Critical accounting estimates
The preparation of interim financial statements requires management to make
estimates and assumptions that affect the reported amounts of assets and
liabilities at the end of the reporting period. Significant items subject to
such estimates are set out in note 3 of the Company’s 2022 Annual Report and
Financial Statements. The nature and amounts of such estimates have not
changed significantly during the interim period.
3. Loss per share
The basic earnings per share is calculated by dividing the loss attributable
to ordinary shareholders by the weighted average number of ordinary shares
outstanding during the period. Diluted earnings per share is computed using
the same weighted average number of shares during the period adjusted for the
dilutive effect of share options and convertible loans outstanding during the
period.
The loss and weighted average number of shares used in the calculation are set
out below:
Six months to 30 June 2023 Six months to 30 June 2022 Year to 31 December 2022
(Unaudited) (Unaudited) (Audited)
€’000 €’000 €’000
(Loss)/profit attributable to owners of the parent company:
Basic earnings (1,439) (2,790) (5,026)
Diluted earnings (1,492) (2,762) (5,091)
Basic weighted average number of ordinary shares (000’s) 1,009,060 994,291 989,497
Diluted weighted average number of ordinary shares (000’s) 1,664,647 1,295,619 1,632,694
Basic and fully diluted earnings per share:
Basic earnings per share (€0.143) (€0.281) (€0.508)
Diluted earnings per share (€0.090) (€0.213) (€0.312)

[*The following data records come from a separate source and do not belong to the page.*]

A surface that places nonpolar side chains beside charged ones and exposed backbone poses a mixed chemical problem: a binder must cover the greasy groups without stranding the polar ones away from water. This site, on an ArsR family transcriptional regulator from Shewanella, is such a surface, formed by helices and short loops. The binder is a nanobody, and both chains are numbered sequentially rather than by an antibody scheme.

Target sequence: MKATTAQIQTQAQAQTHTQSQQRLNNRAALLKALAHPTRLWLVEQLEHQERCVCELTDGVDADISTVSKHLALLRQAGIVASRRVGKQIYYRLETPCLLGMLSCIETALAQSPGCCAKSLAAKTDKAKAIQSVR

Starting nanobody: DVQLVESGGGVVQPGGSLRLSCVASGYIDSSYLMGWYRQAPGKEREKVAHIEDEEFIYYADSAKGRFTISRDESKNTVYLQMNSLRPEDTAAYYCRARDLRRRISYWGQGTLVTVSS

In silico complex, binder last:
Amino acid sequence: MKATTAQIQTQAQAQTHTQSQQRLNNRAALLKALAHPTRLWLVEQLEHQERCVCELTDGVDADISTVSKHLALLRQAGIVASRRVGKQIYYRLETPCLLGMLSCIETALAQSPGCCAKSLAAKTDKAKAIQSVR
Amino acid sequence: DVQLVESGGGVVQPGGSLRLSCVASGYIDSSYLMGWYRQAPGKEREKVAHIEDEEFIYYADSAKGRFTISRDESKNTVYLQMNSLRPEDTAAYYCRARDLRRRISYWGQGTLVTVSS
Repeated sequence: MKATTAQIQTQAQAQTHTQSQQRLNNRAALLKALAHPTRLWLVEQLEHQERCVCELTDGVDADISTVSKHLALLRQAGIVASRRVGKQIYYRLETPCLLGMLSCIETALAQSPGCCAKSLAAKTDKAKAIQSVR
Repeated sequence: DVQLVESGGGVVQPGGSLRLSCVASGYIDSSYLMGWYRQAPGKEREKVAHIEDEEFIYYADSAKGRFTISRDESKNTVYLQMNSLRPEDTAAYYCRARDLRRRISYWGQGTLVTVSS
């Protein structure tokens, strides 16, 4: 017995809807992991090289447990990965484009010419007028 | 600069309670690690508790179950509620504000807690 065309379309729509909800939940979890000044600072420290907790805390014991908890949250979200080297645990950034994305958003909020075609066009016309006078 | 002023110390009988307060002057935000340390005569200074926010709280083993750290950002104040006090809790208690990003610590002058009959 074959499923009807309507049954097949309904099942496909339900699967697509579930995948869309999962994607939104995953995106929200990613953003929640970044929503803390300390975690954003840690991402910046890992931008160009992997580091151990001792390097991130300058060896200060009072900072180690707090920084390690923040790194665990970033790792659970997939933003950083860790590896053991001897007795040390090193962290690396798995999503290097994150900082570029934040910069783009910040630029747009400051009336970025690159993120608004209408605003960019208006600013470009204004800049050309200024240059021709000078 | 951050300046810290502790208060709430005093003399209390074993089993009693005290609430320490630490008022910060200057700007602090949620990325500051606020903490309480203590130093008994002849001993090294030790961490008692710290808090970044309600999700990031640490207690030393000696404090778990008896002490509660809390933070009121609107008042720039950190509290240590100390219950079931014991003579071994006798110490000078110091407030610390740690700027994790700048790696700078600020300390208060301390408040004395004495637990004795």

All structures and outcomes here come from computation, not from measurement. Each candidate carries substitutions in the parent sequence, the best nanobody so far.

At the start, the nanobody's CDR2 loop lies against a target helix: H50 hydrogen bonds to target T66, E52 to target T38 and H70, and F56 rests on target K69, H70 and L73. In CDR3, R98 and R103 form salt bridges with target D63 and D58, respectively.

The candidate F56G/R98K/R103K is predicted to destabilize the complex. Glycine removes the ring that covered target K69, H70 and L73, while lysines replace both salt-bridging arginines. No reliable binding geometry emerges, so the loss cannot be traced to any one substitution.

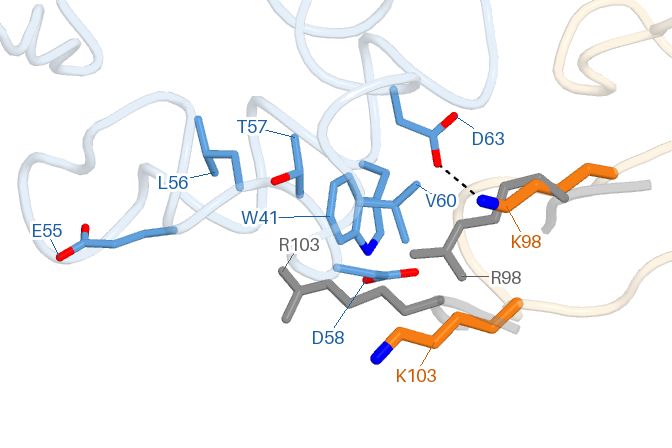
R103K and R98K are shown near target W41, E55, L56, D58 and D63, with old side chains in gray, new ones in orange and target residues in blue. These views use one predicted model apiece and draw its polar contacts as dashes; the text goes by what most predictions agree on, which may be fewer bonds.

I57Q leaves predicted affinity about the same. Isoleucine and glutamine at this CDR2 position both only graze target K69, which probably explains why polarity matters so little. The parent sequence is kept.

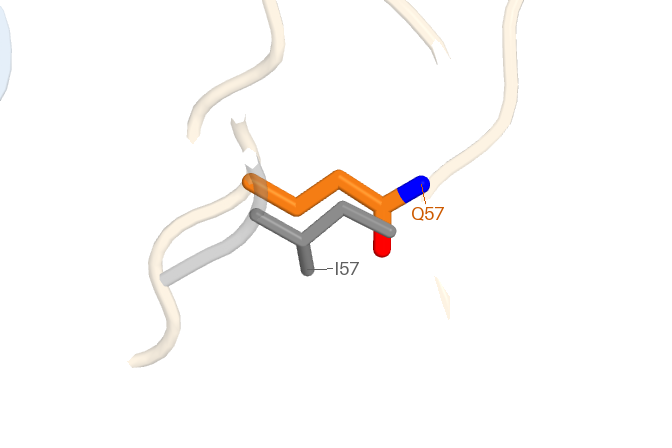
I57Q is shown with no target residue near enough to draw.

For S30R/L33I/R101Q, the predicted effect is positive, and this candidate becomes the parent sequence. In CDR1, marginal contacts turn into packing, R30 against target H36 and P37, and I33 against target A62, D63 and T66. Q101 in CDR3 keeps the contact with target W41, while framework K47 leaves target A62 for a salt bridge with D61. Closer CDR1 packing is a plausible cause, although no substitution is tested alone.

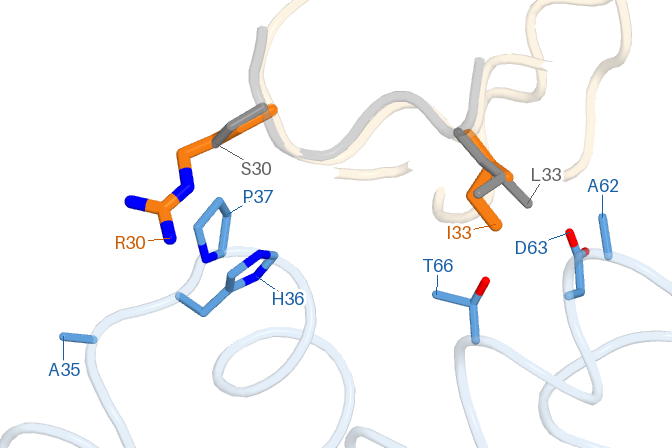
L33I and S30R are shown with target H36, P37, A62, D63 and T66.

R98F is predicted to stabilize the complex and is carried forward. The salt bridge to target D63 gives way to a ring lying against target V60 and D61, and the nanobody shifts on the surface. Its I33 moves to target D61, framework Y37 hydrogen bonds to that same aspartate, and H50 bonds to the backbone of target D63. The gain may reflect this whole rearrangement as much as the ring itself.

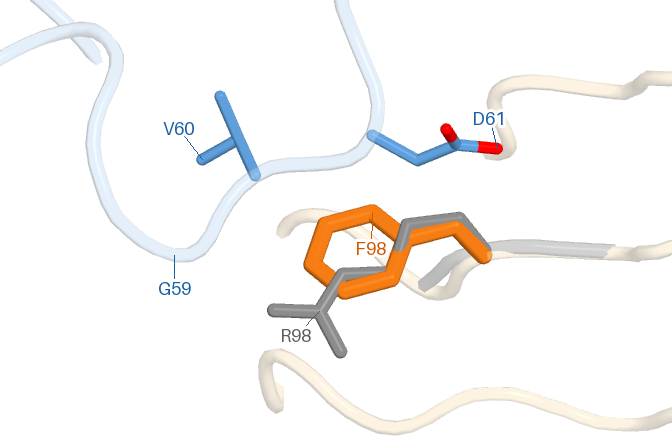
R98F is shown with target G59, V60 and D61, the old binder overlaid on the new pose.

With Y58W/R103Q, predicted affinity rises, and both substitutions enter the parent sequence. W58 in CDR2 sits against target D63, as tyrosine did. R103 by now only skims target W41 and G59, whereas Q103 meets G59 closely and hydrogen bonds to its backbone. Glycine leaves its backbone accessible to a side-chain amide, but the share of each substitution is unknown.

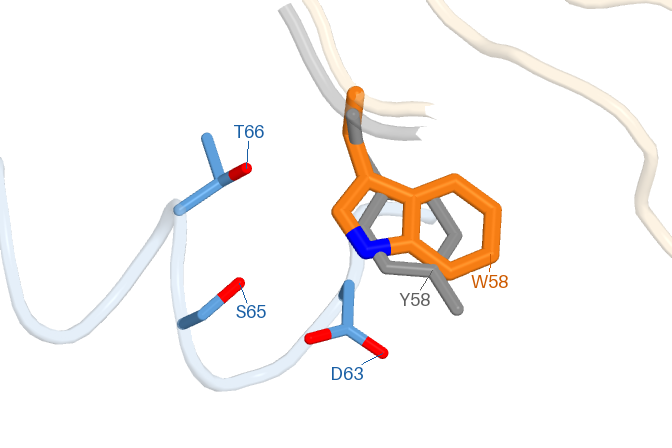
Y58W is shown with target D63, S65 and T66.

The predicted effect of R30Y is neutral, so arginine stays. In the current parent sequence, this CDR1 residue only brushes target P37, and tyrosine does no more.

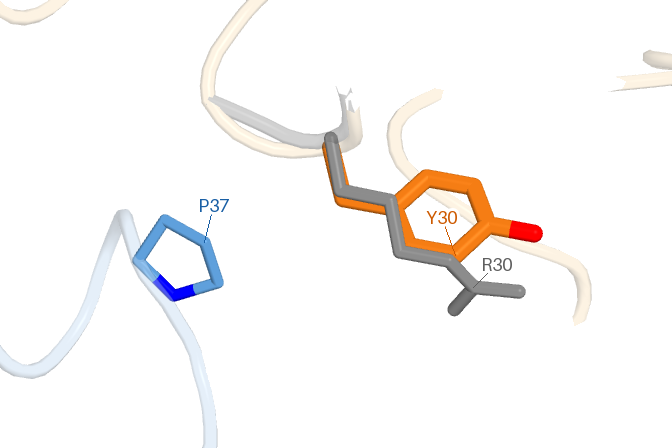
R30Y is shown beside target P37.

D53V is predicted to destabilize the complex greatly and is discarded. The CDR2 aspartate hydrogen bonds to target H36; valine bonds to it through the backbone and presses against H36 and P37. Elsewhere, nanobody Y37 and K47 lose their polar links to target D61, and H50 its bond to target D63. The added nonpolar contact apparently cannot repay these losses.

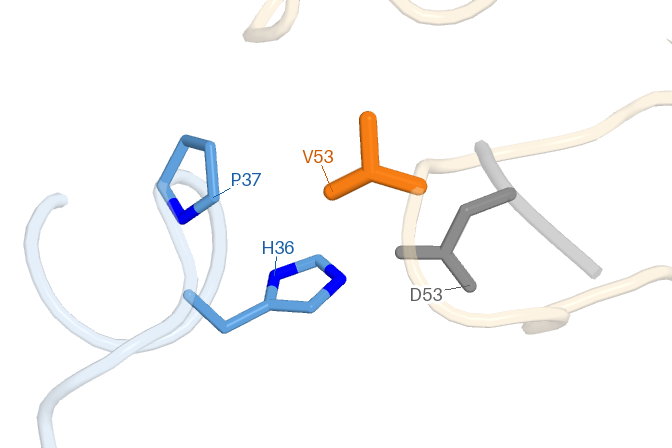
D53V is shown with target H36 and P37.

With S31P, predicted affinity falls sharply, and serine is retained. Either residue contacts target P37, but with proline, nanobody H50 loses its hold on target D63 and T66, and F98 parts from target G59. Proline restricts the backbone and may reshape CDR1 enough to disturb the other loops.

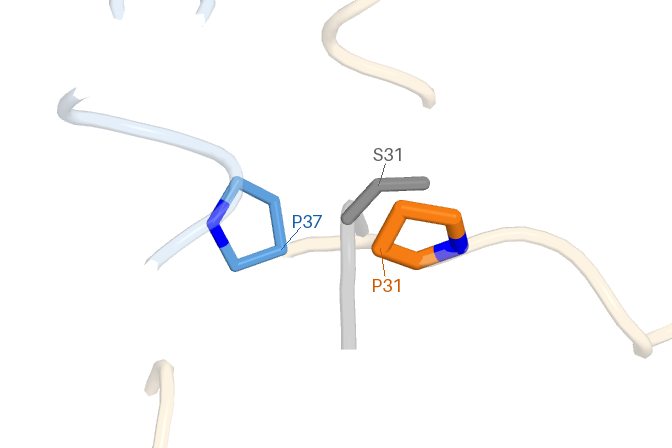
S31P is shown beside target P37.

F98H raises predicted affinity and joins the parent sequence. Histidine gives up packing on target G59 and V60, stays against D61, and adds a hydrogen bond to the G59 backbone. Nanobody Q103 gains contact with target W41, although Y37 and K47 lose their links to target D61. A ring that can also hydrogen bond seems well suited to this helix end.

IAS 33 requires presentation of diluted earnings per share when a company
could be called upon to issue shares that would decrease earnings per share or
increase net loss per share. No adjustment has been made to diluted earnings
per share for out-of-the money options and warrants.
4. Principal Activity
The principal activities of the Company are focused on the R&D programme
relating to bitcoin and as an investing company with a portfolio in technology
sectors. The main focus of management is to successfully run the R&D programme
and release new products to the market. The management is also pursuing the
monetisation of all of the Company’s Legacy Assets, through selected
realisations, court-led recoveries of misappropriated assets and substantial
debt recovery processes.
5. Copies of Interim Accounts
Copies of the interim results are available at the Group’s website at
www.quantumblockchaintechnologies.co.uk.
Copies may also be obtained from the Group´s registered office: Quantum
Blockchain Technologies PLC, 22 Great James Street, London, WC1N 3ES.